The most neglected tragedy
Posted: 13 February 2003
Author: Peter Adamson
Author Info: Peter Adamson was responsible for UNICEF's State of the World's Children report for 16 years.
For a decade the figure of 500,000 maternal deaths a year was part of the statistical liturgy. Then, in 1996, new estimates showed that the number of women dying each year in pregnancy and childbirth was probably closer to 600,000 - a figure that is little changed today
Carrying ill wife to health centre, Bangladesh© Paul Harrison/Still PicturesBut before new estimates replace old ones as a way of packaging up the problem, it should be said that a mistake has been made in allowing statistics such as these to slip into easy usage. For these are not deaths like other deaths, and death is only a part of the story they have to tell.
They die, these hundred of thousands of women whose lives come to an end in their teens and twenties and thirties, in ways that set them apart from the normal run of human experience.
Over 200,000 die of haemorrhaging, violently pumping blood onto the floor of the bus or bullock cart of blood-soaked stretcher as their families and friends search in vain for help.
About 75,000 more die from attempting to abort their pregnancy themselves. Some will take drugs or submit to violent massage. Alone or assisted many, choose to insert a sharp object - a straightened coat-hanger, a knitting needle, or a sharpened stick through the vagina into the uterus. Some 50,000 women and girls attempt such procedures every day. Most survive, though often with crippling discomfort, pelvic inflammatory disease and a continuing foul discharge. And some do not survive: with punctured uterus and infected wound, they die in pain and alone, bleeding and frightened and ashamed.
Perhaps 75,000 more die with brain and kidney damage in the convulsions of eclampsia, a dangerous condition that can arise in late pregnancy and has been described by a survivor as "the worst feeling in the world that can possibly be imagined."

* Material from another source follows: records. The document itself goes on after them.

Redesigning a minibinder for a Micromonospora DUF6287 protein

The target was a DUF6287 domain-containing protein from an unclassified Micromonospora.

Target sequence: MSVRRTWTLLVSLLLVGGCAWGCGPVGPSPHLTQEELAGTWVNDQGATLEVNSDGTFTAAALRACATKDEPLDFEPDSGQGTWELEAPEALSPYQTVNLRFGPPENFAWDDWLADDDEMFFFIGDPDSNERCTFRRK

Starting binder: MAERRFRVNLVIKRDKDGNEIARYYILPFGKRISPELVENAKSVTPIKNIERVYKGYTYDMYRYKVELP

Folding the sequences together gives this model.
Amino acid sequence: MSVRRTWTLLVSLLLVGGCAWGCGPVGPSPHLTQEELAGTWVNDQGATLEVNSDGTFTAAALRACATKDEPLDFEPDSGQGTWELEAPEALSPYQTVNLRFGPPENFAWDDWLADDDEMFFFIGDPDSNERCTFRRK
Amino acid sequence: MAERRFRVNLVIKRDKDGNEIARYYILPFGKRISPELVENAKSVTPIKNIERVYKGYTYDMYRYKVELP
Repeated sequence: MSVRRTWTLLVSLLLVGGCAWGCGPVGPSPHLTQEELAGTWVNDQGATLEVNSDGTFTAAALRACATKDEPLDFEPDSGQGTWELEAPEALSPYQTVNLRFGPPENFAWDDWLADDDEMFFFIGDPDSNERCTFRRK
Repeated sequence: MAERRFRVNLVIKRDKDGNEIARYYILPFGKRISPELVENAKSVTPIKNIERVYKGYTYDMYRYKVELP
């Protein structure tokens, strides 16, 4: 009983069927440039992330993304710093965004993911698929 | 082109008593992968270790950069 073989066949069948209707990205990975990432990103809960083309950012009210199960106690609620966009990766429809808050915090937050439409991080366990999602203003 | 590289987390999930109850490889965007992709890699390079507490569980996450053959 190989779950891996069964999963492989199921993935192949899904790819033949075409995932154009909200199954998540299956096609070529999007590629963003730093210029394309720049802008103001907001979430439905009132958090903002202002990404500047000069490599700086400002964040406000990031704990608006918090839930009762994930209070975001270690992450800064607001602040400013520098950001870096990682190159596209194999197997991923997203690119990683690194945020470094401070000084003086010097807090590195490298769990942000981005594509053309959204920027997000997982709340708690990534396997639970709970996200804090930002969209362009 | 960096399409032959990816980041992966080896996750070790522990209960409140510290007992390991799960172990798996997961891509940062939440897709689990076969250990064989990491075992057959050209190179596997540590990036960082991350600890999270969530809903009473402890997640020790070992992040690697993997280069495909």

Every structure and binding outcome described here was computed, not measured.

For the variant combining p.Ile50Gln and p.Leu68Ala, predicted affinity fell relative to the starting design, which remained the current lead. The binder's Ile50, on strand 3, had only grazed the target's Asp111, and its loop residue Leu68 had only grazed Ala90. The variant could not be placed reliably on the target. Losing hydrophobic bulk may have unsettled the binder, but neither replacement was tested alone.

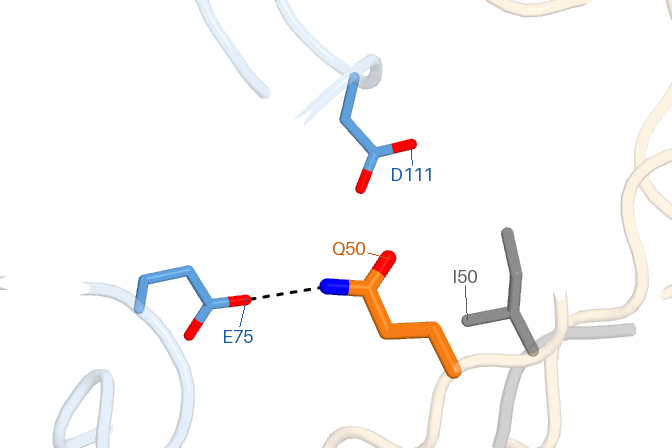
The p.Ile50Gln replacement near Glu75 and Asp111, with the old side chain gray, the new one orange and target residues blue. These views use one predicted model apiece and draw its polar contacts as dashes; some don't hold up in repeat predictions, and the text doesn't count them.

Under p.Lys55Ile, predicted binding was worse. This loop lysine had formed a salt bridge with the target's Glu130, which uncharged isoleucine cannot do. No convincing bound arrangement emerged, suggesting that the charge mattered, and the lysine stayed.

Another 100,000 die of sepsis, the bloodstream poisoned by a rising infection from an unhealed uterus or from retained pieces of placenta, bringing fever and hallucinations and appalling pain.
Smaller but still significant numbers die of an anaemia so severe that the muscles of the heart fail. And as many as 40,000 a year die of obstructed labour - days of futile contractions repeatedly grinding down the skull of an already asphyxiated baby onto the soft tissues of a pelvis that is just too small.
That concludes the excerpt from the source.